Après l’adaptation d’Agaguk, présentée en 2008 et saluée par la critique, le Théâtre Sous Zéro (TSZ) investit à nouveau le Musée national des beaux-arts du Québec du 7 février au 3 mars 2013 avec La Guerre des tuques. Pour la première médiatique, j’étais parmi les heureux spectateurs qui ont pu assister à cette production, bien au chaud à l’intérieur de l’auditorium à regarder la pièce par l’une des immenses baies vitrées du Musée national des beaux-arts du Québec. Eh oui ! vous avez bien compris… la pièce était présentée dans l’élément naturel de l’hiver québécois. Neuf comédiens assez audacieux ou inconscient ?! qui ont décidé de sortir des sentiers battus et d’amener le théâtre au cœur de l’hiver et dans la cour du musée. Quelle idée géniale !

L’adaptation de ce film en pièce de théâtre a été réalisée par l’auteur et metteur en scène Fabien Cloutier, que j’avais déjà vue dans son premier solo, Scotstown. Bien qu’il a repris la trame de fond de ce film tant aimé des années 80, soit : deux bandes qui s’affrontent dans une guerre de balles de neige autour d’un fort, avec un butin qui sera partagé par les vainqueurs et un amour impossible entre deux membres de clans ennemis, on peut dire que cette pièce n’est plus vraiment un « conte pour tous ». Écrit en langage joual fort populaire, ce sont des adultes qui jouent à se faire la guerre, tellement leur vie d’adulte est ennuyante.  Cette guerre des Tuques est vécue et narrée par la chienne Cléo. Cette chienne de Pierre, qui dans le film est malade, urine partout et grogne après les gens. Dans cette pièce, cette chienne nous parle et nous raconte, à nous, public, son malaise face à cette guerre et au fait que depuis que Pierre et sa blonde ont eu un enfant, il y a moins de place pour elle, cette chienne si affectueuse. 
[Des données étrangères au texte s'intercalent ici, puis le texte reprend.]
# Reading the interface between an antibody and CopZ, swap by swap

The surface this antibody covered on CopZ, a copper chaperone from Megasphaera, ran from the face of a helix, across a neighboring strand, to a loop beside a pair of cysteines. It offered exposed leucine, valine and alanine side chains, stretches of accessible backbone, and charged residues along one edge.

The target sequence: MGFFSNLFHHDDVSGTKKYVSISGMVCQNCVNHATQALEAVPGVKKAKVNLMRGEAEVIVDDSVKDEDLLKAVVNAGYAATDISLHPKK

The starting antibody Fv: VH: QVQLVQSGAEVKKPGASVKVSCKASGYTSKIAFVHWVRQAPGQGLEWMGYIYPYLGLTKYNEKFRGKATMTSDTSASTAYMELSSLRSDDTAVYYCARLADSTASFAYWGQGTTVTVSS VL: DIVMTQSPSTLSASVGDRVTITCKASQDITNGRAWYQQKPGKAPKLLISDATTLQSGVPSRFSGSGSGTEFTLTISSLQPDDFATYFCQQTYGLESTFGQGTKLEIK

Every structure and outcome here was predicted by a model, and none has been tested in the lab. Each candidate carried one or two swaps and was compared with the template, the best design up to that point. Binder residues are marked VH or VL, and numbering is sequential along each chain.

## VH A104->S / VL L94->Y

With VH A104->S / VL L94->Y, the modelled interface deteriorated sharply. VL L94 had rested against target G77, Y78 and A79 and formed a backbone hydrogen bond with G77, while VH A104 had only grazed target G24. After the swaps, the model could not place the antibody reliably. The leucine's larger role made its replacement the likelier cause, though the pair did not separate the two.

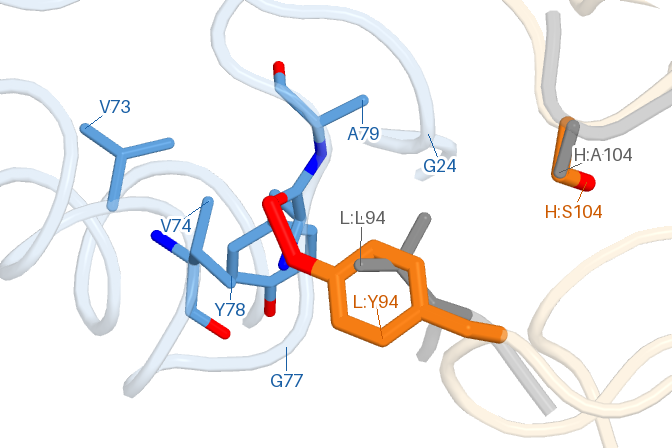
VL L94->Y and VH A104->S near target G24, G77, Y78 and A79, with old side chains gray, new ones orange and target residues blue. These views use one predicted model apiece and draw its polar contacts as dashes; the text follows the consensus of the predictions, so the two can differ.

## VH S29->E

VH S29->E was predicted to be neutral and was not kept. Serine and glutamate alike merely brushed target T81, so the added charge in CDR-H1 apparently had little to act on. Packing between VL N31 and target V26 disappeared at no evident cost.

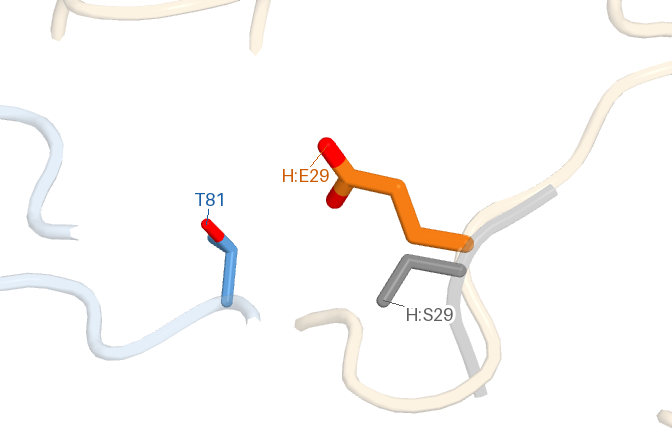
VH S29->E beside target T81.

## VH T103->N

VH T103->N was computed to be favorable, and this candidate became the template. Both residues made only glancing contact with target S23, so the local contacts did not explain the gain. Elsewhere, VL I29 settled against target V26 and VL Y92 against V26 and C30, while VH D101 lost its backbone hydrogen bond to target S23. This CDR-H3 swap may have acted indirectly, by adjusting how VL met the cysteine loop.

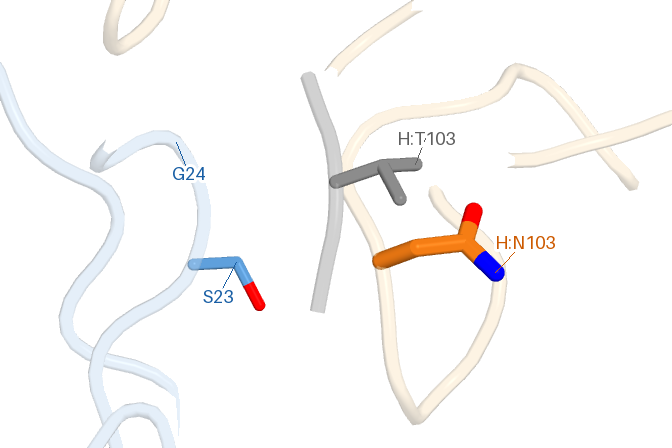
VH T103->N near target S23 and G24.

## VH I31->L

Cette chienne est interprétée par Sophie Thibeault, qui ne cesse de m’étonner par les divers rôles qu’elle incarne au théâtre. On peut dire qu’elle réussit fort bien à rendre crédible cette affectueuse boule de poil et je dois mentionner l’effort qui a été mis sur son costume pour lui donner une allure animale. 

Jean-René Moisan, Lucien Ration, Joelle Bourdon, Philippe Durocher

En fait tous les comédiens sont excellents dans cette pièce et se donnent à fond. On les voit retrouver leur cœur d’enfant. Lucien Ratio joue son rôle du petit boss des bécosses, avec un sérieux et une hargne qui ne peut que nous faire rire. Jean-René Moisan est tellement comique dans le rôle de Ti-Jacques plaignard et peureux. Danielle LeSaux-Farmer nous donne une Sophie sans peur et sans reproche, forte et inspirante. Maxime Perron se laisse aller complètement dans la folie avec son rôle de Ti-Guy La Lune. Il est hilarant. Mais c’est Simon Lepage qui m’a le plus épaté dans le rôle du petit frère handicapé. Avec une démarche particulière, un langage fort étrange, mais le cœur sur la main, il est attachant et émouvant. Une vraie belle performance. 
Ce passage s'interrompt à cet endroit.